The class turned out to be more complicated than expected as some of my counterparts (CPs), after the first day of the lesson, told me that they think stereotypes are good because they show people how to act. In what ultimately became an educational discussion, various teachers and I discussed why gender stereotypes and stereotypes in general are restrictive. When discussing how many men in the US can cook and that some men are stay-at-home dads while the moms work, my CPs seemed skeptical that this would be possible in Mongolia. I informed them that I know of at least three couples where the husband cooks more frequently than the wife. In response to this, one of my CPs exclaimed, “wow, what a lucky woman”! I learned that although women may want changes, these changes are only present in Ulaanbaatar and, according to Mongolian woman, are largely nonexistent outside of the capital.


After this discussion, the classes were more on track with the goal of the lesson. I learned an outdated Mongolian idiom: “үсний урт оюун ухаан богино” meaning “women have long hair, but their intelligence is shorter than their hair”. This was a phrase that came up during each class as an example of gender stereotypes that Mongolian students would understand. Afterwards, each class was split into four groups: two male groups and two female groups. One group from each sex was assigned to discuss stereotypes or words regarding “act like a man”, while the remaining two groups discussed “act like a lady”. There were some phrases that came up frequently, such as: men have a higher position in society than women, women are the light of the family, women have long hair, men have short hair, women are more emotional, men are the support of the family, women can have a baby, men cannot have a baby, etc. It was interesting seeing how students’ responses got longer, more detailed, and generally more insightful each consecutive grade up. My favorite comments came from one of the 7th grade girl groups writing about men; they were quite the sassy bunch:

  • Men are in two groups: ones who understand women well and ones who don’t
  • When boys make mistakes 1000 times, girls continually say sorry
  • When girls make one mistake, boys start World War 3

Overall, it seemed that the girls writing about men had respectful and mostly positive views, yet some boys writing about women had negative and almost contradictory views, saying that “women take problems more seriously than men, but their quality of work is lower” or that “women respect men” (but do men respect women?). Although most groups wrote that men rank higher in society than women do and have higher-up positions, one group of proud girls in 9th grade wrote that “women have a higher position than men in society. If a man can do it, so can a woman, so women should have higher positions in society”. In 9th grade, more comparisons were made: women are the engine of the car, men are the wheels. Check out all the students’ comments below!
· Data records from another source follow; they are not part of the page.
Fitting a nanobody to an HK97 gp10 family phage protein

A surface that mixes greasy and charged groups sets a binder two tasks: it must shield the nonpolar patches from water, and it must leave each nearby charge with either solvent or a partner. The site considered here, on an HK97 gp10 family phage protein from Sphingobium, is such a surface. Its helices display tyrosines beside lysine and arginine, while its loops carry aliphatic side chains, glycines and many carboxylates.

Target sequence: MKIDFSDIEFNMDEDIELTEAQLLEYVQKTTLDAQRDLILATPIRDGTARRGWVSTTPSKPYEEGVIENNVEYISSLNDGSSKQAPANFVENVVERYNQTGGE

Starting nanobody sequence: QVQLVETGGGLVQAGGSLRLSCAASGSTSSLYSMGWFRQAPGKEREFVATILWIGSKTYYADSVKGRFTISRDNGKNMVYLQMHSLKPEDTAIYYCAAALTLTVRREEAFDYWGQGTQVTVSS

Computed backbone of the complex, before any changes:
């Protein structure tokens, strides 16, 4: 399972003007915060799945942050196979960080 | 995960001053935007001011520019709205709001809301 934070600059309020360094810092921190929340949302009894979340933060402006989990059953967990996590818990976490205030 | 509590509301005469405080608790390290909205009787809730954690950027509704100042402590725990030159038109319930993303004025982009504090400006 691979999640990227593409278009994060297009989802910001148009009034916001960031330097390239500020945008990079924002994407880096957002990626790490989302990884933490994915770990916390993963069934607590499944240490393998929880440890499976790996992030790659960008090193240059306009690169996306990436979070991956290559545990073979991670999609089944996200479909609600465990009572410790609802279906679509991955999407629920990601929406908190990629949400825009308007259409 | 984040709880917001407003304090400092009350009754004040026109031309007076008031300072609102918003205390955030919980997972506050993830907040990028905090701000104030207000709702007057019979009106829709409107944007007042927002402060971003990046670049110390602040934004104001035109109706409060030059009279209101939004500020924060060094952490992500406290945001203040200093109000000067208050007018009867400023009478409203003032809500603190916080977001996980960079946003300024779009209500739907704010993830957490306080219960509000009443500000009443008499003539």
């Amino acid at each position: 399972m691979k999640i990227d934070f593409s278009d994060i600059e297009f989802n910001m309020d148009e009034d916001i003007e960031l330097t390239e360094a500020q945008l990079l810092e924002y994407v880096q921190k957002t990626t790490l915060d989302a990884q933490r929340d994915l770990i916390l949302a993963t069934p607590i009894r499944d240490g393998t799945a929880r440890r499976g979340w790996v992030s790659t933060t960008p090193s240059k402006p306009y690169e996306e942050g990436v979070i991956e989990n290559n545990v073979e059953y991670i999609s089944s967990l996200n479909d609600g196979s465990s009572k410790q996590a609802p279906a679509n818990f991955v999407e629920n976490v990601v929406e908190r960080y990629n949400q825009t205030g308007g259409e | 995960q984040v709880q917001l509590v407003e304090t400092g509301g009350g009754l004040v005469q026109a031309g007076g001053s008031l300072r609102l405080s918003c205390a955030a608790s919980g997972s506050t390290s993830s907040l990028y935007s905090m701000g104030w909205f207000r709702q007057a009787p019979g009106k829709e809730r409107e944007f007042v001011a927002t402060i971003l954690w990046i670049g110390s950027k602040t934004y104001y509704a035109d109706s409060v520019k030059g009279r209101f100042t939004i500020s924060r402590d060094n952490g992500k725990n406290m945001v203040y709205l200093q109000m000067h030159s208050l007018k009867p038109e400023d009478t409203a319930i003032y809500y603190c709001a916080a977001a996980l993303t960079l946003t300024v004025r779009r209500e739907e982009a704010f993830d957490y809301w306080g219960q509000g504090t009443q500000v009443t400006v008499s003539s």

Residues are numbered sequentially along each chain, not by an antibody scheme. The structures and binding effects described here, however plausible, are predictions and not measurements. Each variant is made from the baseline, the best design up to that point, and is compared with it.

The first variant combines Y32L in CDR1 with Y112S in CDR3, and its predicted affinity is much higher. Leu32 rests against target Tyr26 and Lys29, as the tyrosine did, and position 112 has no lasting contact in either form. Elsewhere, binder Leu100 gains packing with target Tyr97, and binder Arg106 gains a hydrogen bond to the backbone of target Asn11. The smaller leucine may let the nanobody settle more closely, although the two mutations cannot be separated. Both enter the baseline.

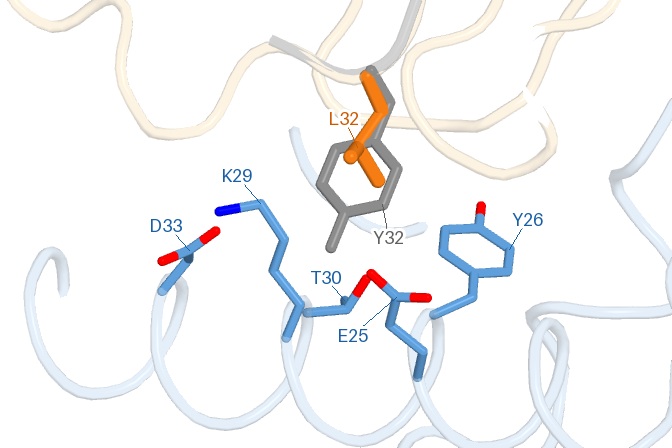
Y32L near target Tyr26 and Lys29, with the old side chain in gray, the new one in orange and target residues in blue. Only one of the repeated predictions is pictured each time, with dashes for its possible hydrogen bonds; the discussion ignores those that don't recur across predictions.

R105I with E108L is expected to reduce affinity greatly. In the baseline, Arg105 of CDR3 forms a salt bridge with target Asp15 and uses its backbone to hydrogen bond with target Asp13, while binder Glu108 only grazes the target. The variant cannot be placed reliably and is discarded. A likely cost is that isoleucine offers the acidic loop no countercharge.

At the end of the lesson, students were asked: “if a man is cleaning the house, does this make him less of a man?” (although the Mongolian translation came out to mean “if a man is cleaning the house, is this necessary work?”… apparently the phrase “less of a …” does not translate or have an equivalent in Mongolian). Out of all the classes in grades ranging from 6th to 9th grade, only one student responded with “necessary”. Surprisingly, the student was male. All the female students vehemently stated that it is not necessary for a man to clean the house. Now, I have a few hypotheses as to why the girls, for whom house work is an extra chore, said “not necessary” while the boy said “yes”. Adult women receive the brunt of the house work; this means that the girls, who complete household chores, are not yet overwhelmed. Perhaps this leads them to feel that completing the house chores is a sense of pride and the necessity of men cleaning the home would undermine the quality work they do. In addition, the sole boy who answered “necessary” was raised by a single mother after his father passed away, giving him a slightly different point of view on gender stereotypes in Mongolia.


By the end of the lesson, I could never be sure whether I had ultimately reinforced gender stereotypes or demonstrated that adhering to stereotypes can be detrimental. As a result, I always made sure to end the lesson by asking my Mongolian counterpart to say “all human beings, boy or girl, experience a range of emotions and desires not limited to their gender.  We learn stereotypical behaviors through how society thinks men and women should behave. Mongolians are diverse in many ways, and diversity is growing every day, creating the need for tolerance and empathy.” Hopefully, my students have at least been introduced to the ways in which gender stereotypes limit their potential.

Throughout my time in the Peace Corps, I have learned that the changes that arise are not monumental, but rather small changes in how people think that will eventually be passed down through generations. I’m hopeful that my students learned that they must not be confined to the limits of their gender.